French Roman Catholic cardinal

Alexis-Armand Charost (14 November 1860 – 7 November 1930) was a French cardinal of the Catholic Church. He served as Archbishop of Rennes from 1921 until his death, and was elevated to the cardinalate in 1922.

==Biography==
Alexis Charost was born in Le Mans, and studied at the seminary in Le Mans, Pontifical French Seminary in Rome, and Catholic University of Angers. He was ordained to the priesthood on 19 May 1883, and then taught at the collège Sainte-Croix of Le Mans until 1892. Charost served as director of the Internship of Notre Dame de la Couture in Le Mans from 1892 to 1894, whence he became secretary to Archbishop Guillaume Labouré. He was later made titular canon of the cathedral chapter of Rennes in 1899, and vicar general and director of secondary studies of the same in 1909.

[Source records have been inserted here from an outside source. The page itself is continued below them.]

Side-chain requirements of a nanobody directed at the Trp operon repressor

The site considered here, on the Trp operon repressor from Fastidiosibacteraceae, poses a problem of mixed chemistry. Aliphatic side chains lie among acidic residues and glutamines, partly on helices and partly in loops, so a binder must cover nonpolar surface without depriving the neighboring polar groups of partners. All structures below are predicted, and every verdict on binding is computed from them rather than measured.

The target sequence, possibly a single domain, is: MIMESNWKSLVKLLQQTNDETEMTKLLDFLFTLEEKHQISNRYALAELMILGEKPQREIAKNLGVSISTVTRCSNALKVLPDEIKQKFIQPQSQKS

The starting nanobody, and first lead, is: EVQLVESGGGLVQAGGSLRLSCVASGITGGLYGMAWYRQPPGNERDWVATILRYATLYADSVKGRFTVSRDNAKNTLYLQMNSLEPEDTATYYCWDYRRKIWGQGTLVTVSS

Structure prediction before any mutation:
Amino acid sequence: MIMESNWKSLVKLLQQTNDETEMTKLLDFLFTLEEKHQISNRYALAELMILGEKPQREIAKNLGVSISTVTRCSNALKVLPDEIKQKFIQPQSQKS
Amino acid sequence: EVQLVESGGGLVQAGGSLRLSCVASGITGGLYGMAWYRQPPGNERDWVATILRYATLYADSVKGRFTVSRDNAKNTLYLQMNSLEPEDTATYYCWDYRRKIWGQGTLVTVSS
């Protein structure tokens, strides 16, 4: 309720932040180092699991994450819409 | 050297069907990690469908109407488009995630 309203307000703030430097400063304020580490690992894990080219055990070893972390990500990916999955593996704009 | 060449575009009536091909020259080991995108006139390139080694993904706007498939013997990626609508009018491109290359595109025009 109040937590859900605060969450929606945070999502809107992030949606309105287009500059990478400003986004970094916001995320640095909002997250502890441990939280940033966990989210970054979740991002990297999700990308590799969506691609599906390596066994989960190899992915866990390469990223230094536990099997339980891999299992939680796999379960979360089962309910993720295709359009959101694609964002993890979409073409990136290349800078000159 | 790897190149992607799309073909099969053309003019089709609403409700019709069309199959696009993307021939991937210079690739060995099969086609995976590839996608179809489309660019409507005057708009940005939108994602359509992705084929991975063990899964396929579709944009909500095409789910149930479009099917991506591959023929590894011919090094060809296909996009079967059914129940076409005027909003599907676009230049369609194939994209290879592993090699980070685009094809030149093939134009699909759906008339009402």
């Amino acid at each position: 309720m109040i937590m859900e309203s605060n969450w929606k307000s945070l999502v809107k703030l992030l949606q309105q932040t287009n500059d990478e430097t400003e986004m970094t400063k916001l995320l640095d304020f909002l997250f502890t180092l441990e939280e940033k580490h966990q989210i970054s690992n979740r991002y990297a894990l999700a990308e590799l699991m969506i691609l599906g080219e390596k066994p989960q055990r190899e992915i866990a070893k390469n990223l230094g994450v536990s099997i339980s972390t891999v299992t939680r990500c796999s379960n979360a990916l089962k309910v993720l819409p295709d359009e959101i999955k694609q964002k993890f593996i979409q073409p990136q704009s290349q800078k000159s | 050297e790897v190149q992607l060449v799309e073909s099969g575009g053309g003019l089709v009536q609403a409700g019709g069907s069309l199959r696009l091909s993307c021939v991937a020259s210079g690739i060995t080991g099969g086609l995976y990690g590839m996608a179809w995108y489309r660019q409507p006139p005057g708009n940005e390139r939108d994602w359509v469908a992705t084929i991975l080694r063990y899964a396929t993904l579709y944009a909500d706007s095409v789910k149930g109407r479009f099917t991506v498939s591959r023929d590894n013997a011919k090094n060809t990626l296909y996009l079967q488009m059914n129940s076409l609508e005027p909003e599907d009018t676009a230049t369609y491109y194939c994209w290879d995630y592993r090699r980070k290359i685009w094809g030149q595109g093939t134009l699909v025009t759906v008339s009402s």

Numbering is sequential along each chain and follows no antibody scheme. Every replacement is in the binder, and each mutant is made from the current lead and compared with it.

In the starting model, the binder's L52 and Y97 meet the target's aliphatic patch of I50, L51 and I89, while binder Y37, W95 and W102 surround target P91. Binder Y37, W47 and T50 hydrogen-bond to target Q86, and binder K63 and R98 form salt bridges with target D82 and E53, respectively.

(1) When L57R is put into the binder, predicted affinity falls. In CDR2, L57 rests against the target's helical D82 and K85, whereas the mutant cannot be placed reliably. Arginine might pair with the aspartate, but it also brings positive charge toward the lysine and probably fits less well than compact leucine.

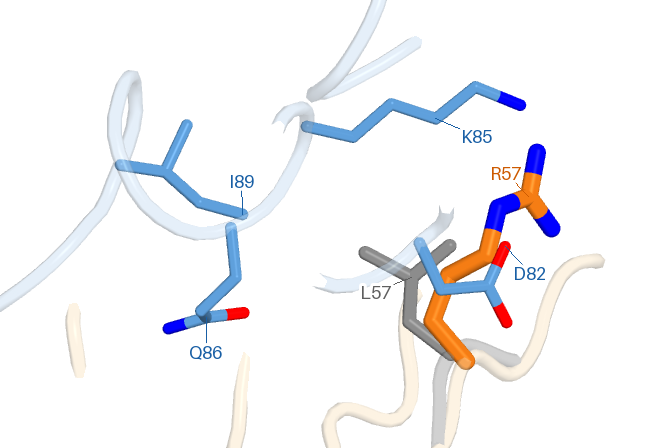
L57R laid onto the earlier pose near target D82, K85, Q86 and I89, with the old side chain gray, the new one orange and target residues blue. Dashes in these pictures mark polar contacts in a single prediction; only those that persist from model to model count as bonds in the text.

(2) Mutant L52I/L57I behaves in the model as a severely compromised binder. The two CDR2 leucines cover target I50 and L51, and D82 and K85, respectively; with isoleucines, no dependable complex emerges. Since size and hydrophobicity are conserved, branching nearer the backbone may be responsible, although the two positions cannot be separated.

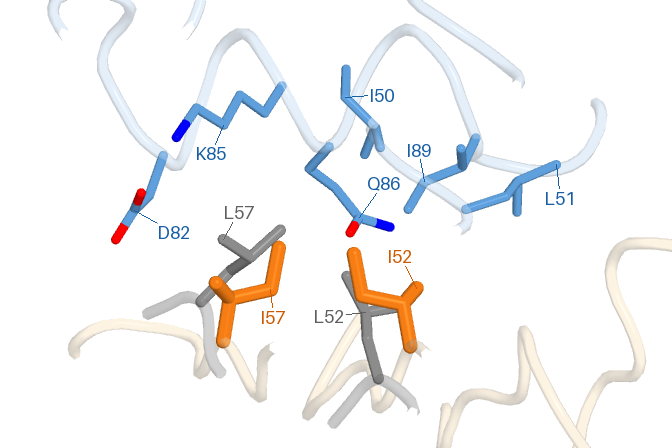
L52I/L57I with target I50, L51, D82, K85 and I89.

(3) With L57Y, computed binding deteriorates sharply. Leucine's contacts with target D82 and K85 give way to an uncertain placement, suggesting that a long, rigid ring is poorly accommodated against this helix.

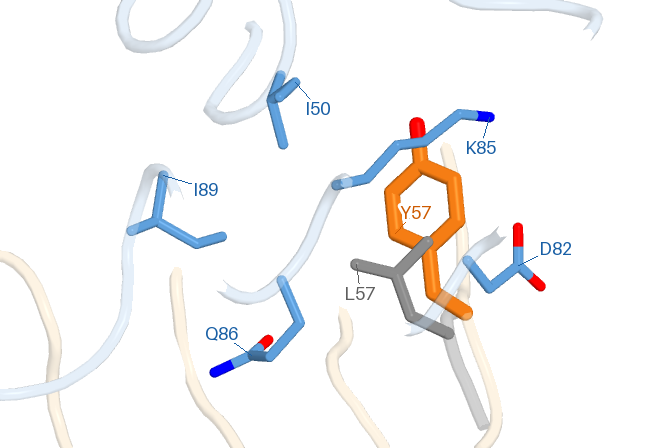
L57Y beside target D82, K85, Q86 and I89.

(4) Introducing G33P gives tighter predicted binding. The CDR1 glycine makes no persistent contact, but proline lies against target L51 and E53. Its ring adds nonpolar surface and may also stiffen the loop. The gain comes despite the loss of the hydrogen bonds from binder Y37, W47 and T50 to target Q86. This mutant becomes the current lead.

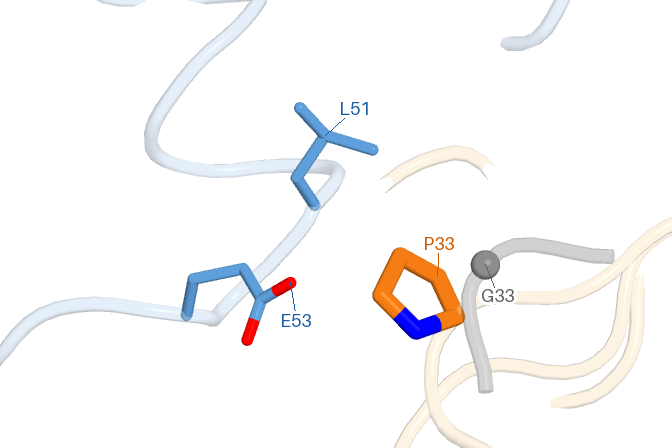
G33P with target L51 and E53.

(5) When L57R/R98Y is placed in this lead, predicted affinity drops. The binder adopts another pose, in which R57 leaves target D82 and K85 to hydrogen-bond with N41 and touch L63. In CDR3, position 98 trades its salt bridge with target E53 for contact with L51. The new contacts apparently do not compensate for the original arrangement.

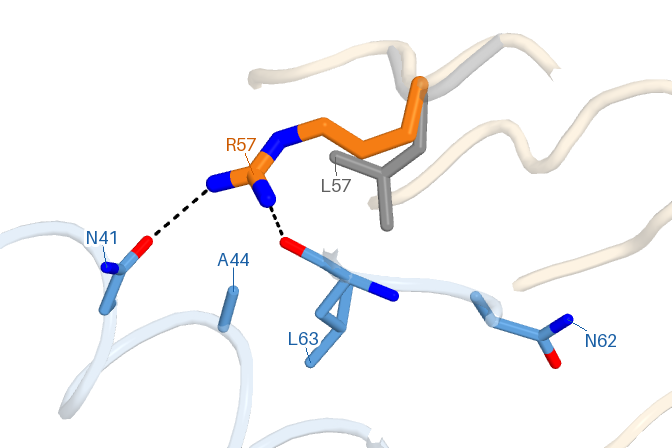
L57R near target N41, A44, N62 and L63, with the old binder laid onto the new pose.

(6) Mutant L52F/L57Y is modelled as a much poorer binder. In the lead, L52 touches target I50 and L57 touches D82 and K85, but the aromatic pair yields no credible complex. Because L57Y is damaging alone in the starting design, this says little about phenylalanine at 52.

On 14 February 1913, Charost was appointed auxiliary bishop of Cambrai and titular bishop of Milopotamus by Pope Pius X. He received his episcopal consecration on the following 13 May from Archbishop Auguste Dubourg, with Bishops François-Marie-Joseph Delamaire and Olivier de Durfort de Civbac serving as co-consecrators, in the metropolitan cathedral of Rennes.

Charost was later named the first Bishop of Lille on 21 November of that same year, and served as acting chancellor of Lille Catholic University in 1915, rising to become full chancellor in 1919. During World War I, he encouraged the Catholics under his jurisdiction to practice passive resistance against the German Empire, who had occupied Lille; the bishop also protested the Germans' actions to Cardinal Felix von Hartmann. On 15 June 1920, he was promoted to coadjutor archbishop of Rennes and titular archbishop of Chersonesus in Zechia. Charost later succeeded Cardinal Dubourg as Archbishop of Rennes upon the latter's death on 22 September 1921.

Pope Pius XI created him cardinal priest of S. Maria della Vittoria in the consistory of 11 December 1922. Charost served as papal legate to the centennial celebrations in honor of Cardinal Charles Lavigerie in Algiers on 25 August 1925, to the fiftieth anniversary of the Université catholique de Lille on 14 March 1927, and to the celebrations in honor of St. Thérèse de Lisieux in Lisieux on 15 September 1929.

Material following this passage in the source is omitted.